Baylor Vice president to join school in Georgia

Leeper
Leeper
Leeper

By Rae Jefferson
Staff Writer

This summer, Baylor will say goodbye to an important member of the green and gold family.

Dr. Karla Leeper, vice president of board and executive affairs and chief compliance officer at Baylor, will leave Baylor and join Georgia Regents University in Augusta, Ga., as the chief of staff to the president. Leeper will assume her role on June 15.

“Her efforts at the classroom, departmental and University level have benefited her students and her colleagues, and helped to make Baylor better,” wrote Baylor President and Chancellor Ken Starr in a university press release. “We are grateful for her years of dedicated service, and we know that she will be a difference maker at Georgia Regents University.”

After more than two decades with the university, leaving feels “very strange,” Leeper said. She began work at Baylor in 1992 as a communications professor and the director of the Glenn R. Capp Debate Forum.

She later served as the department chair for two years, and ultimately became the chief of staff to the president, which she has been for the past seven years.

“I think I have benefited tremendously from the community of students and faculty who are here,” she said.

Leeper said she thinks her experience as an administrator, as well as her background in communications, will enable her to succeed at Georgia Regents University. According to the university press release, Georgia Regents is a “comprehensive research university” housing the Medical College of Georgia.
Working as an administrator has changed the way Leeper views affairs and issues within a university, she said.

“I have a much better big-picture perspective of issues with higher education,” she said. “I kind of see how all the parts of the university work together to fulfill a common purpose, a common vision and a common strategic plan.”

Baylor was the first private, Christian institution she was ever involved with, Leeper said.
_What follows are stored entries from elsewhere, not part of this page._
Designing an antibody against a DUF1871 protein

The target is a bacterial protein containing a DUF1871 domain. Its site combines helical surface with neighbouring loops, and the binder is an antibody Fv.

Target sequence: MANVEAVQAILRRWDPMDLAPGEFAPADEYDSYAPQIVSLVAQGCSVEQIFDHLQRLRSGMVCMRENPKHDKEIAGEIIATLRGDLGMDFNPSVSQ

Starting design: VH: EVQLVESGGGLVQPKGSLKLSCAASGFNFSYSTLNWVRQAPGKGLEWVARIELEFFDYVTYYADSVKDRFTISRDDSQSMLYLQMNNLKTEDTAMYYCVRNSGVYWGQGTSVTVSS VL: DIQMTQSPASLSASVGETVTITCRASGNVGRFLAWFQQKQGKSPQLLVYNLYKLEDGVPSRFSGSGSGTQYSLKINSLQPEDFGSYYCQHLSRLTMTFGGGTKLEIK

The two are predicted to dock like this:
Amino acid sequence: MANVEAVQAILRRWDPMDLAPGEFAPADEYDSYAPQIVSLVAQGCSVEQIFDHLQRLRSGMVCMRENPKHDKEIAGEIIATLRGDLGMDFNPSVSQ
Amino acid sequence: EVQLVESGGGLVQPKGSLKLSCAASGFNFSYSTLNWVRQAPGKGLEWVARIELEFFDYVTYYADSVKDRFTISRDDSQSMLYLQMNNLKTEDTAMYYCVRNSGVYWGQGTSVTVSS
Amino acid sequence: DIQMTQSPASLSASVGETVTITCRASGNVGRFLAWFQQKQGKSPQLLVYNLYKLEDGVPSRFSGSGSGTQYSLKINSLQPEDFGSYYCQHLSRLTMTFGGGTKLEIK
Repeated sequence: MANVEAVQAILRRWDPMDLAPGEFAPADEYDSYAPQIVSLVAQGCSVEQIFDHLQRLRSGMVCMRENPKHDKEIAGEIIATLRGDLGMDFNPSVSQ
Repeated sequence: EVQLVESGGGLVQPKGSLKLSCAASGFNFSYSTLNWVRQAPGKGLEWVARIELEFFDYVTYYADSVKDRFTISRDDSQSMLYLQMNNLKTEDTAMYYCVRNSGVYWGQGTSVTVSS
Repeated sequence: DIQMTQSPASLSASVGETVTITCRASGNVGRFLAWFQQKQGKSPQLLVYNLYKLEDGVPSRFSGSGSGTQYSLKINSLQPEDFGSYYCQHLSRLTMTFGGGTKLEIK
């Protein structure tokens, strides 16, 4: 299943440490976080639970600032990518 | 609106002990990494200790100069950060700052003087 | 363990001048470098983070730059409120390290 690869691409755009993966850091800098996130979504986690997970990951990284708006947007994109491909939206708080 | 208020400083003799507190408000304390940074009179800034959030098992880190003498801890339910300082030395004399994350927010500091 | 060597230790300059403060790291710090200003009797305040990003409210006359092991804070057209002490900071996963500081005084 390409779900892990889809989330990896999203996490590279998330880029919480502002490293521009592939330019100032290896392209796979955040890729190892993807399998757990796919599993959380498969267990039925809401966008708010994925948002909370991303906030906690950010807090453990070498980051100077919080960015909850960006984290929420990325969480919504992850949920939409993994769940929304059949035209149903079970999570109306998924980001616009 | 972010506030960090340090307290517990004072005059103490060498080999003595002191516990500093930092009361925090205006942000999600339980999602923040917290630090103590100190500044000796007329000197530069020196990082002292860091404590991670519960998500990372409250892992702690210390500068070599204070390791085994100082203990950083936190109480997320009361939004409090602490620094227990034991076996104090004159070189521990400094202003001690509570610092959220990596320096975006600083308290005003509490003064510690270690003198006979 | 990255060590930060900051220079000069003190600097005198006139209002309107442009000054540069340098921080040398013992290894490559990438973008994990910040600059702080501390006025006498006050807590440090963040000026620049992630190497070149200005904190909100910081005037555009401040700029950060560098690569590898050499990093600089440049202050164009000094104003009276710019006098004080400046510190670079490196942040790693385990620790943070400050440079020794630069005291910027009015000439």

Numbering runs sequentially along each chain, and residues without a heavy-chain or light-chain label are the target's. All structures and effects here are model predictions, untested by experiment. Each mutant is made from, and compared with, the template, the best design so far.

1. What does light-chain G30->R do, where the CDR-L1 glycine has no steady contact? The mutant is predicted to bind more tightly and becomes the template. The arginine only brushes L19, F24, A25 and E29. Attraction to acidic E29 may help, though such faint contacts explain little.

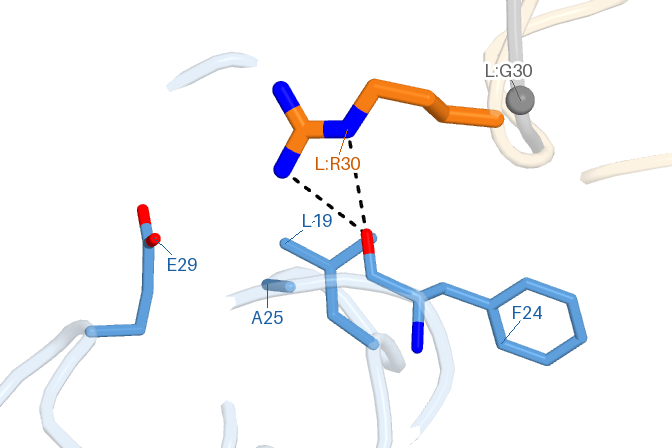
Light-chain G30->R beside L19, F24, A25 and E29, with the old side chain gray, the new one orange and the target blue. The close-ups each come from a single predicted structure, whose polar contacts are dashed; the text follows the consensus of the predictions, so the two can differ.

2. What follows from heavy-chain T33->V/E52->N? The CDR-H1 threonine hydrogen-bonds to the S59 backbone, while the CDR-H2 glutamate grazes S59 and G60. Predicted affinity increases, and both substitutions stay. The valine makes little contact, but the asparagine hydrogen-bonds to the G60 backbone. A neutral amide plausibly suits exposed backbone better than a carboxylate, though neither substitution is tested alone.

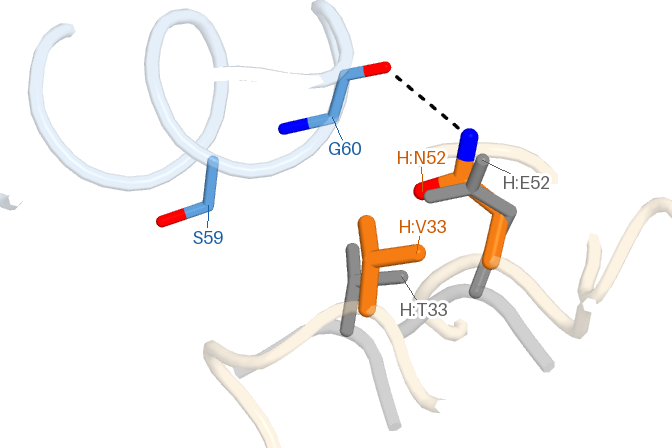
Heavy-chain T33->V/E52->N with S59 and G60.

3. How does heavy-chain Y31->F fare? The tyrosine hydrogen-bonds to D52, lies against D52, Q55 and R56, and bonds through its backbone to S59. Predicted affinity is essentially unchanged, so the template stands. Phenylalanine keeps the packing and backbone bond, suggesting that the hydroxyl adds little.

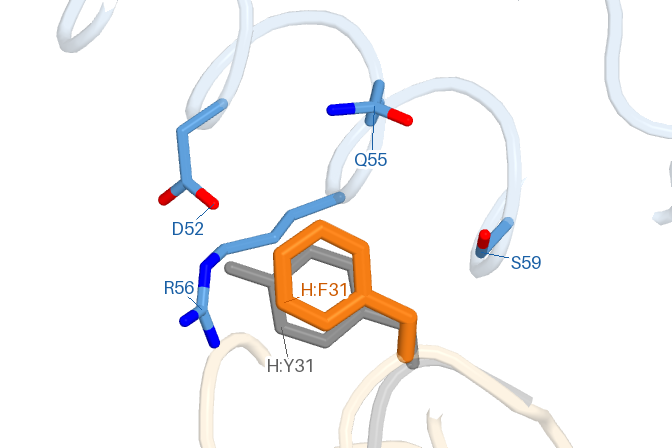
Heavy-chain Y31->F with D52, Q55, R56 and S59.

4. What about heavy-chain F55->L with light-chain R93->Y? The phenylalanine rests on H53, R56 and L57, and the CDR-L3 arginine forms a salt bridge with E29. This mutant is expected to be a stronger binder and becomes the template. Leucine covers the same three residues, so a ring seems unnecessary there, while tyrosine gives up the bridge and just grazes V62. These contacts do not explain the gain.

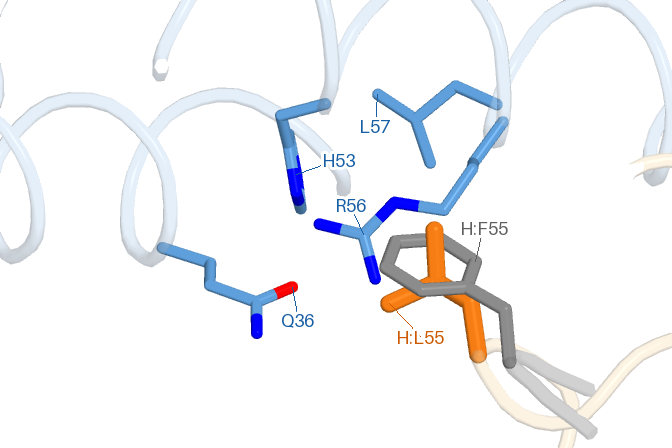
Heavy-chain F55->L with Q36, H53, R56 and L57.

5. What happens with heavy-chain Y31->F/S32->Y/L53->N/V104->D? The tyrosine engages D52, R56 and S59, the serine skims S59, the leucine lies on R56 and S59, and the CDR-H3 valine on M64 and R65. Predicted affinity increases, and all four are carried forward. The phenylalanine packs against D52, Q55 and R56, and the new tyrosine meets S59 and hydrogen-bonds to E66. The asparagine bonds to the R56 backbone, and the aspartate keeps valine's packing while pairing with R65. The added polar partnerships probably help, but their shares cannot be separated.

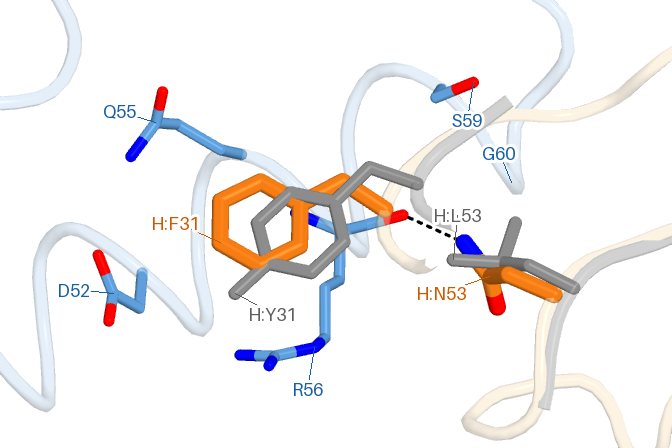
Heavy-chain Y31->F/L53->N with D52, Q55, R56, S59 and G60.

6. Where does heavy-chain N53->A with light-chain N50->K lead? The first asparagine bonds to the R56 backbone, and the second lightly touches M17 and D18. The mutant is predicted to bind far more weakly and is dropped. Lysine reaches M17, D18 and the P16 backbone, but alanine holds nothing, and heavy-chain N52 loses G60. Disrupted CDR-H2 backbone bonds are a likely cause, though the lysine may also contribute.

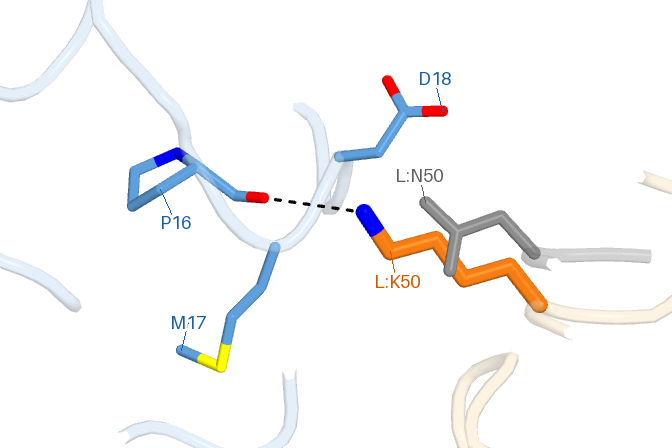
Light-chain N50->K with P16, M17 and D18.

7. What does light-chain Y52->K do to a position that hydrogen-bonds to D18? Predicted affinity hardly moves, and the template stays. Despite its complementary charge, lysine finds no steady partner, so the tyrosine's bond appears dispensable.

The university proved to embody the part of its mission statement that refers to Baylor as a “caring Christian community,” she said.

“I think that has an impact on how you view your role as a servant leader at an institution,” Leeper said. “Having been part of a community like this for 20 years, it really makes a difference in how you view your role and your relationship with students, faculty and staff.”

Preparing to leave the relationships she has built with members of the Baylor community has been difficult, Leeper said.

“I’m so grateful for the opportunity I have been given at Baylor — all the students that I’ve worked with, all the faculty and staff colleagues that I know — it’s just been a tremendous experience,” she said. “It’s hard to leave, but I’m excited about the new opportunities.”